*ASSIGNMENT*.
Scan the entries below for the word "shown" and copy every line where it turns up.

▬▬▬

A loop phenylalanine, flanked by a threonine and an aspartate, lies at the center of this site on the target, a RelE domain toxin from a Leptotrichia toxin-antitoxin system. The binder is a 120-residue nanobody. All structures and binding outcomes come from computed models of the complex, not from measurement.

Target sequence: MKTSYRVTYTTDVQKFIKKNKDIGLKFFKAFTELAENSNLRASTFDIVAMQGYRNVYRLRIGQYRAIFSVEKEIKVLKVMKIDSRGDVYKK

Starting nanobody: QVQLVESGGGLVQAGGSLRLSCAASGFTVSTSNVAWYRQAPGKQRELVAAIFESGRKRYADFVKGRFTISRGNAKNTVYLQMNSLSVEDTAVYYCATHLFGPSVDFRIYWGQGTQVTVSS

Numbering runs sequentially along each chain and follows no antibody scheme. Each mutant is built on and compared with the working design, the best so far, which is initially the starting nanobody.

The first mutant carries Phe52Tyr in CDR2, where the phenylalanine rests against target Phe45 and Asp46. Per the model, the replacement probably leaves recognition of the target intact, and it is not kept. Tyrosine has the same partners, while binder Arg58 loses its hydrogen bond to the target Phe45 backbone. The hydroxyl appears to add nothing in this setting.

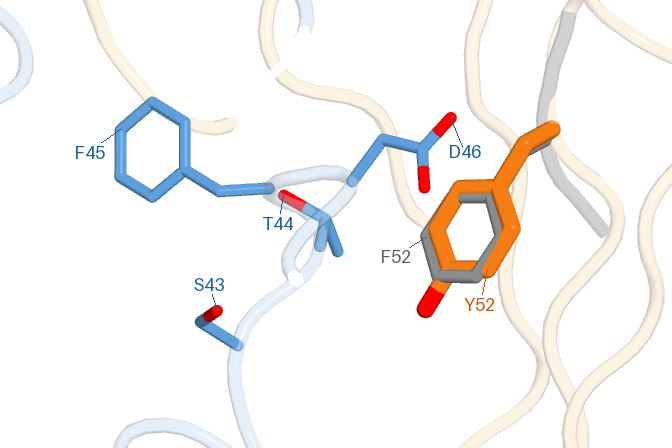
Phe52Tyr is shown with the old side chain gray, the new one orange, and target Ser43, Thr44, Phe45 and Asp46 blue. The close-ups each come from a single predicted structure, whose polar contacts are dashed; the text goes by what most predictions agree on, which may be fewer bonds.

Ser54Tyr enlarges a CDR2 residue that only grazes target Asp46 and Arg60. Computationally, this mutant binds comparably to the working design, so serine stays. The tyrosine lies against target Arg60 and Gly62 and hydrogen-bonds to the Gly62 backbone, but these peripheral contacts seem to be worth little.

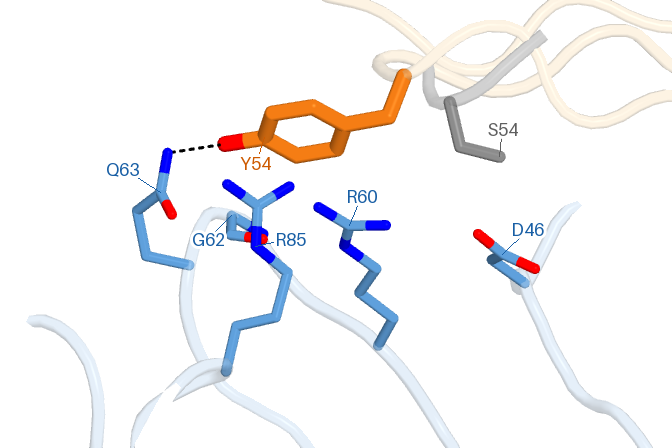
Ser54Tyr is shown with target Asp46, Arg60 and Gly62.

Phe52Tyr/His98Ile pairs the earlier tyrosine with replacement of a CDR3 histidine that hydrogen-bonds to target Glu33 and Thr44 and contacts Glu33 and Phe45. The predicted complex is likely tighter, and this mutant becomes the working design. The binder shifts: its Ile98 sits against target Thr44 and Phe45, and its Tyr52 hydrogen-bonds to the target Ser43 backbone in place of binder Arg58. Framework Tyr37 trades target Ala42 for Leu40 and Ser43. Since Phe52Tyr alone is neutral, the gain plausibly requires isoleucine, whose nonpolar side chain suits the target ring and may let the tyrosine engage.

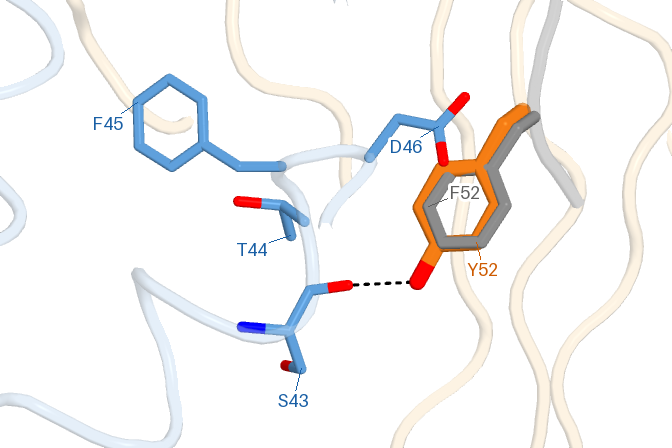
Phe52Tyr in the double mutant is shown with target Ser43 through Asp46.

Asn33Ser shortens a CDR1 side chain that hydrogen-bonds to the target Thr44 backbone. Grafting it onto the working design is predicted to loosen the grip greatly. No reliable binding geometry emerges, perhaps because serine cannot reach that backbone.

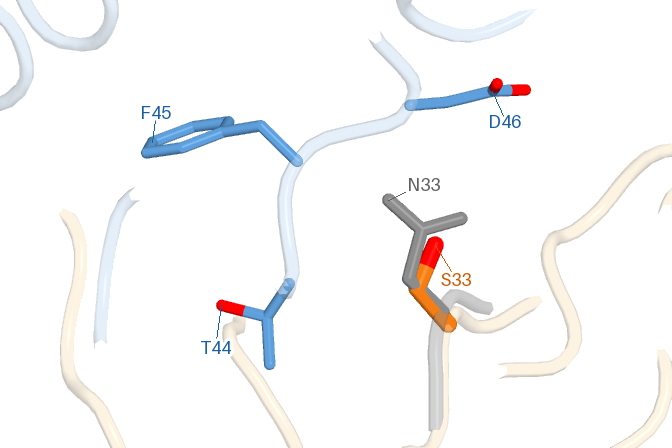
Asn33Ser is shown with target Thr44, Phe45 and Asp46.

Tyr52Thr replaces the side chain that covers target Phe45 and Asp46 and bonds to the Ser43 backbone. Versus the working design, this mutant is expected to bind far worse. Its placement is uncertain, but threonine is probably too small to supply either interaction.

▬▬▬

*YOUR RESPONSE*.
Phe52Tyr is shown with the old side chain gray, the new one orange, and target Ser43, Thr44, Phe45 and Asp46 blue. The close-ups each come from a single predicted structure, whose polar contacts are dashed; the text goes by what most predictions agree on, which may be fewer bonds.
Ser54Tyr is shown with target Asp46, Arg60 and Gly62.
Phe52Tyr in the double mutant is shown with target Ser43 through Asp46.
Asn33Ser is shown with target Thr44, Phe45 and Asp46.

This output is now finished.